Computer-readable media includes both non-transitory computer storage media and communication media including any medium that facilitates transfer of a computer program from one place to another. A non-transitory storage medium may be any available medium that can be accessed by a general purpose or special purpose computer. By way of example, and not limitation, non-transitory computer-readable media can comprise RAM, ROM, electrically erasable programmable ROM (EEPROM), compact disk (CD) ROM or other optical disk storage, magnetic disk storage or other magnetic storage devices, or any other non-transitory medium that can be used to carry or store desired program code means in the form of instructions or data structures and that can be accessed by a general-purpose or special-purpose computer, or a general-purpose or special-purpose processor.

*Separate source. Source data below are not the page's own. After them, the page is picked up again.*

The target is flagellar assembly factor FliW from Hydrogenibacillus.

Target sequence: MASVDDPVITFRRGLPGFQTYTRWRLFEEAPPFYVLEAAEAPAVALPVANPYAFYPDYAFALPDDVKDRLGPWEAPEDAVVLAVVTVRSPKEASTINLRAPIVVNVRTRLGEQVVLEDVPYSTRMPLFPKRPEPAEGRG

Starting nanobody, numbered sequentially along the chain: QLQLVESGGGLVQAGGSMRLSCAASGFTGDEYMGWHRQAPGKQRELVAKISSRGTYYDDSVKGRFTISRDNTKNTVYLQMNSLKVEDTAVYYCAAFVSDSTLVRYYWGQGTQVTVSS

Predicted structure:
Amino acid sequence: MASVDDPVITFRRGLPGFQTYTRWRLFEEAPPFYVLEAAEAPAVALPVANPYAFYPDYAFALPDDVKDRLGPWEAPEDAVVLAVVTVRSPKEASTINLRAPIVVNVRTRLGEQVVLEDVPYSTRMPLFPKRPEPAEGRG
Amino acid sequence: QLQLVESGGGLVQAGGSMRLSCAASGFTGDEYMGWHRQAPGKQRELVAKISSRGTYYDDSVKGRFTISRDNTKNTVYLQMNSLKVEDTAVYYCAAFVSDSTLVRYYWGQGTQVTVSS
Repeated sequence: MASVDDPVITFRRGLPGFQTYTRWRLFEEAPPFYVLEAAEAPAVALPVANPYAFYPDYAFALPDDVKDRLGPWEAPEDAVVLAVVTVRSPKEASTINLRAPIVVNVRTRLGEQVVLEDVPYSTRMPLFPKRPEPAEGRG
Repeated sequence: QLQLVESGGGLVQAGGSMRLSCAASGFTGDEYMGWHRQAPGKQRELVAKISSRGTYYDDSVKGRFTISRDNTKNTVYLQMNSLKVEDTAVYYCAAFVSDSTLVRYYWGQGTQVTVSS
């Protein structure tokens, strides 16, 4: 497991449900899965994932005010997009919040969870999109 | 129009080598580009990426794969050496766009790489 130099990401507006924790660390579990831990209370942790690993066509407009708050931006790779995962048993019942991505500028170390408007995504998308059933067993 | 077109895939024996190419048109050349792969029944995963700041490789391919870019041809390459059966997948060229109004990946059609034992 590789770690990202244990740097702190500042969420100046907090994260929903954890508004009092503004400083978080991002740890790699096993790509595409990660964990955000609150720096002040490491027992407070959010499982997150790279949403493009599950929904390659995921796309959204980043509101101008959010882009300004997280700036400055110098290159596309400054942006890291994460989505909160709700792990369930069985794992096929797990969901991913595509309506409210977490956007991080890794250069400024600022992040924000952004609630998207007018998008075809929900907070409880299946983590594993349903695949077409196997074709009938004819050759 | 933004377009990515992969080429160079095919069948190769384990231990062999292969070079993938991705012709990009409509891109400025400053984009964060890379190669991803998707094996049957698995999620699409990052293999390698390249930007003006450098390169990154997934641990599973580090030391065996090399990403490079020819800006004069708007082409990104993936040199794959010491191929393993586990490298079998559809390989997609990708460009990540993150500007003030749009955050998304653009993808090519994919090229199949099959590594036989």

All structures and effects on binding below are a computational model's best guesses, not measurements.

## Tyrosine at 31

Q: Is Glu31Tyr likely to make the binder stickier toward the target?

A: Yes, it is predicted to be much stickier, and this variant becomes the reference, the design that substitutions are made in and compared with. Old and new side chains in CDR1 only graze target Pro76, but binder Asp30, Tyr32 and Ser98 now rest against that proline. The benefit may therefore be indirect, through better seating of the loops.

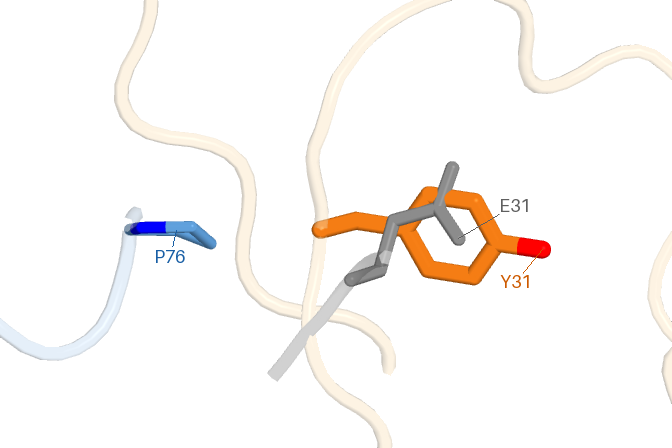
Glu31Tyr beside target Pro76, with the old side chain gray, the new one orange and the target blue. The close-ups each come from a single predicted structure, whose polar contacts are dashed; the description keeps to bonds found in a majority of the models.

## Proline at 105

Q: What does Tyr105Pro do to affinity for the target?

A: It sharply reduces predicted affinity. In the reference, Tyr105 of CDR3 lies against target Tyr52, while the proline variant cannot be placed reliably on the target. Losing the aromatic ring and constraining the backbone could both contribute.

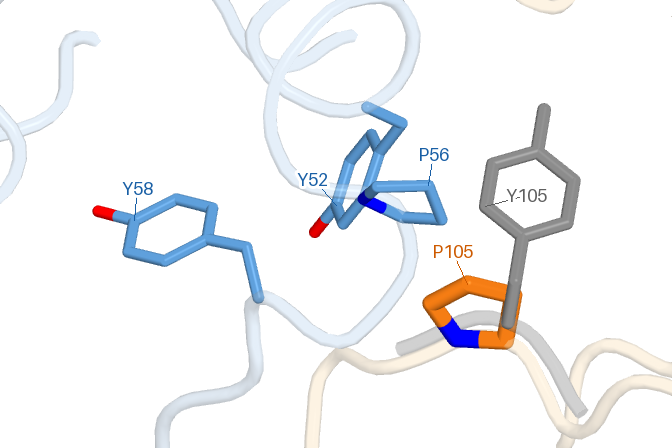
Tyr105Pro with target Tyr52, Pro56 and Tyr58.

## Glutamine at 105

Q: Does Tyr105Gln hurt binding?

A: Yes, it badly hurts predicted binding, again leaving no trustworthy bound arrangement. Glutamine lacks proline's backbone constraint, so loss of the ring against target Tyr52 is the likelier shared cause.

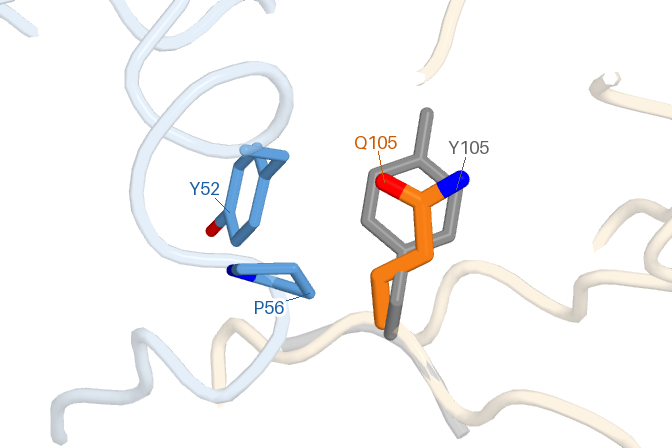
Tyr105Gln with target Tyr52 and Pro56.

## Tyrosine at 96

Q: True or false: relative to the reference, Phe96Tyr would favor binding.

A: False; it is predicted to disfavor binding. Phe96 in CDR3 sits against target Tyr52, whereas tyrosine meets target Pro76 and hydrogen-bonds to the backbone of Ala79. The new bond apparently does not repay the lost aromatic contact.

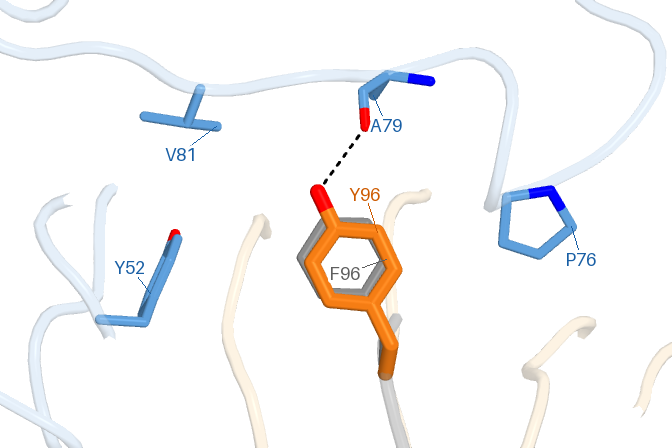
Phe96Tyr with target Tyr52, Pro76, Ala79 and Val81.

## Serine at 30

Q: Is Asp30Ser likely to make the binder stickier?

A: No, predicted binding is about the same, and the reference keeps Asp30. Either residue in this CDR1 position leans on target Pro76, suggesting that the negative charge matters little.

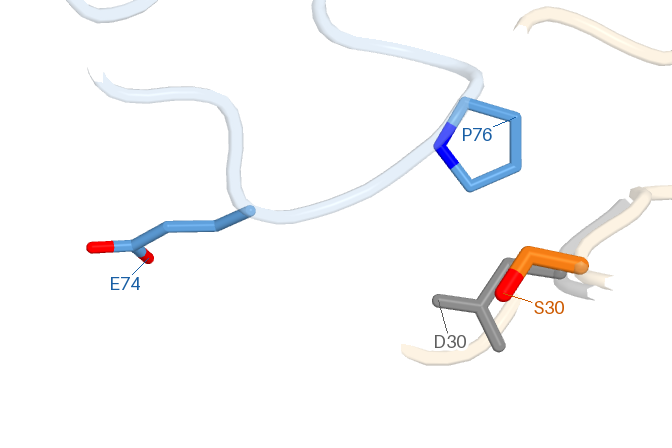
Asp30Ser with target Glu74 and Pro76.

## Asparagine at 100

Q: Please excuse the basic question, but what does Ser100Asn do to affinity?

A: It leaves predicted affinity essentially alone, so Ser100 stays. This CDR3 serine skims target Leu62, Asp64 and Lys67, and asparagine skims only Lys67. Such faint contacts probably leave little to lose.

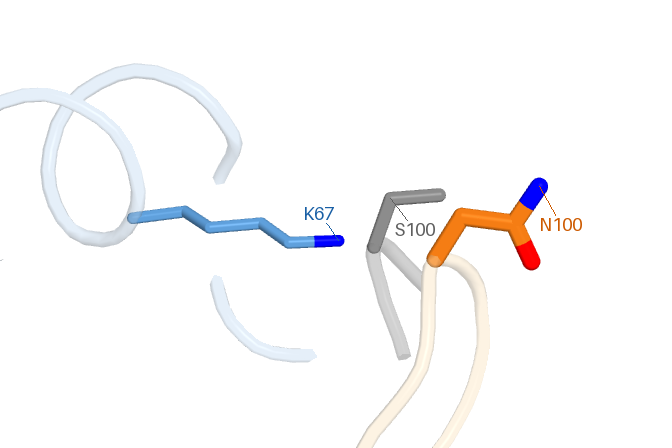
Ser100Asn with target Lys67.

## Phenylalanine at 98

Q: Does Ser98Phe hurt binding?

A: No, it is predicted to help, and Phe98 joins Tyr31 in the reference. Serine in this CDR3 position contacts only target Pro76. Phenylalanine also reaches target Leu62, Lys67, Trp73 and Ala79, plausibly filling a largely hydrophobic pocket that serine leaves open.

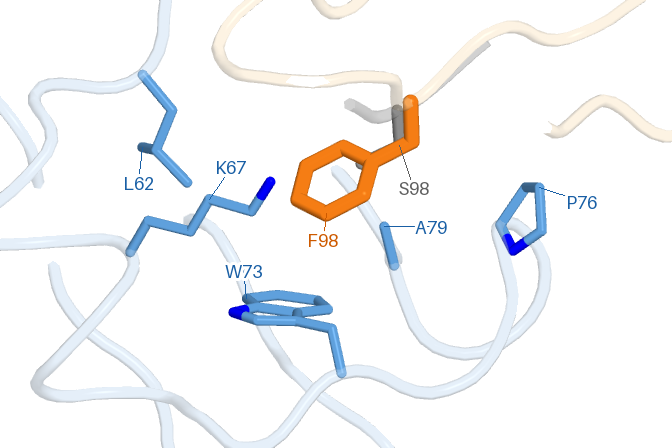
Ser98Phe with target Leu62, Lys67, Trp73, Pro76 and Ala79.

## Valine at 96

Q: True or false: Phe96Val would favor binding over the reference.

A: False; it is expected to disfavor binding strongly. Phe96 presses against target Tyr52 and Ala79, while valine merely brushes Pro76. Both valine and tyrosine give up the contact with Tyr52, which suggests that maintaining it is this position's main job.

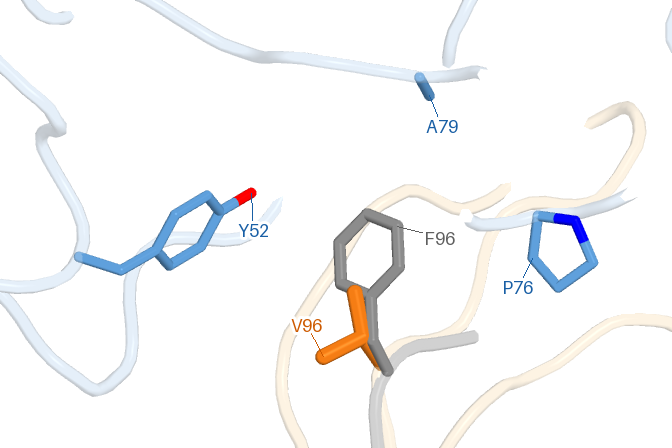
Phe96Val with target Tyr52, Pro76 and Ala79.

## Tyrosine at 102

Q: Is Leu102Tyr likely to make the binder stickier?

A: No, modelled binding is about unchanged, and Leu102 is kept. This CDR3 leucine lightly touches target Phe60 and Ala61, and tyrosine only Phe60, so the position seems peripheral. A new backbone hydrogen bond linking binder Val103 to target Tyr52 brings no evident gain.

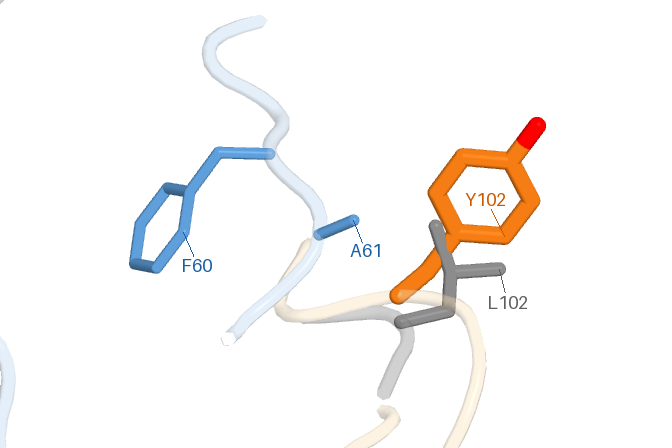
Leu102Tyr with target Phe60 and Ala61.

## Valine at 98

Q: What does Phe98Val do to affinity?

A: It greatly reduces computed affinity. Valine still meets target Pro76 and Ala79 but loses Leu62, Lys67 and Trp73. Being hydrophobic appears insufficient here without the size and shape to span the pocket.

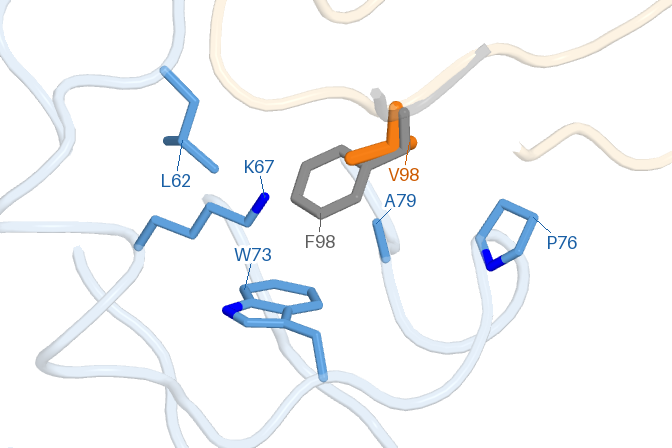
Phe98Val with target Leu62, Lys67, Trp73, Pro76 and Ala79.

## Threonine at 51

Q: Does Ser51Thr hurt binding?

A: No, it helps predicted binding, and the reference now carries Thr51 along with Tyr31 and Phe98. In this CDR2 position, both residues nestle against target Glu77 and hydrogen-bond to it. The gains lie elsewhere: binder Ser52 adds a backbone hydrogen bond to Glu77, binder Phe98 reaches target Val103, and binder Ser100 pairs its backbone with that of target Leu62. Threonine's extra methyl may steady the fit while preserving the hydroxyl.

Also, any connection is properly termed a computer-readable medium. For example, if the software is transmitted from a website, server, or other remote source using a coaxial cable, fiber optic cable, twisted pair, digital subscriber line (DSL), or wireless technologies such as infrared, radio, and microwave, then the coaxial cable, fiber optic cable, twisted pair, DSL, or wireless technologies such as infrared, radio, and microwave are included in the definition of medium. Disk and disc, as used herein, include CD, laser disc, optical disc, digital versatile disc (DVD), floppy disk and Blu-ray disc where disks usually reproduce data magnetically, while discs reproduce data optically with lasers. Combinations of the above are also included within the scope of computer-readable media.

As used herein, including in the claims, the article “a” before a noun is open-ended and understood to refer to “at least one” of those nouns or “one or more” of those nouns. Thus, the terms “a,” “at least one,” “one or more,” “at least one of one or more” may be interchangeable. For example, if a claim recites “a component” that performs one or more functions, each of the individual functions may be performed by a single component or by any combination of multiple components. Thus, the term “a component” having characteristics or performing functions may refer to “at least one of one or more components” having a particular characteristic or performing a particular function. Subsequent reference to a component introduced with the article “a” using the terms “the” or “said” may refer to any or all of the one or more components. For example, a component introduced with the article “a” may be understood to mean “one or more components,” and referring to “the component” subsequently in the claims may be understood to be equivalent to referring to “at least one of the one or more components.” Similarly, subsequent reference to a component introduced as “one or more components” using the terms “the” or “said” may refer to any or all of the one or more components. For example, referring to “the one or more components” subsequently in the claims may be understood to be equivalent to referring to “at least one of the one or more components.”

The description herein is provided to enable a person skilled in the art to make or use the disclosure. Various modifications to the disclosure will be readily apparent to those skilled in the art, and the generic principles defined herein may be applied to other variations without departing from the scope of the disclosure. Thus, the disclosure is not limited to the examples and designs described herein, but is to be accorded the broadest scope consistent with the principles and novel features disclosed herein.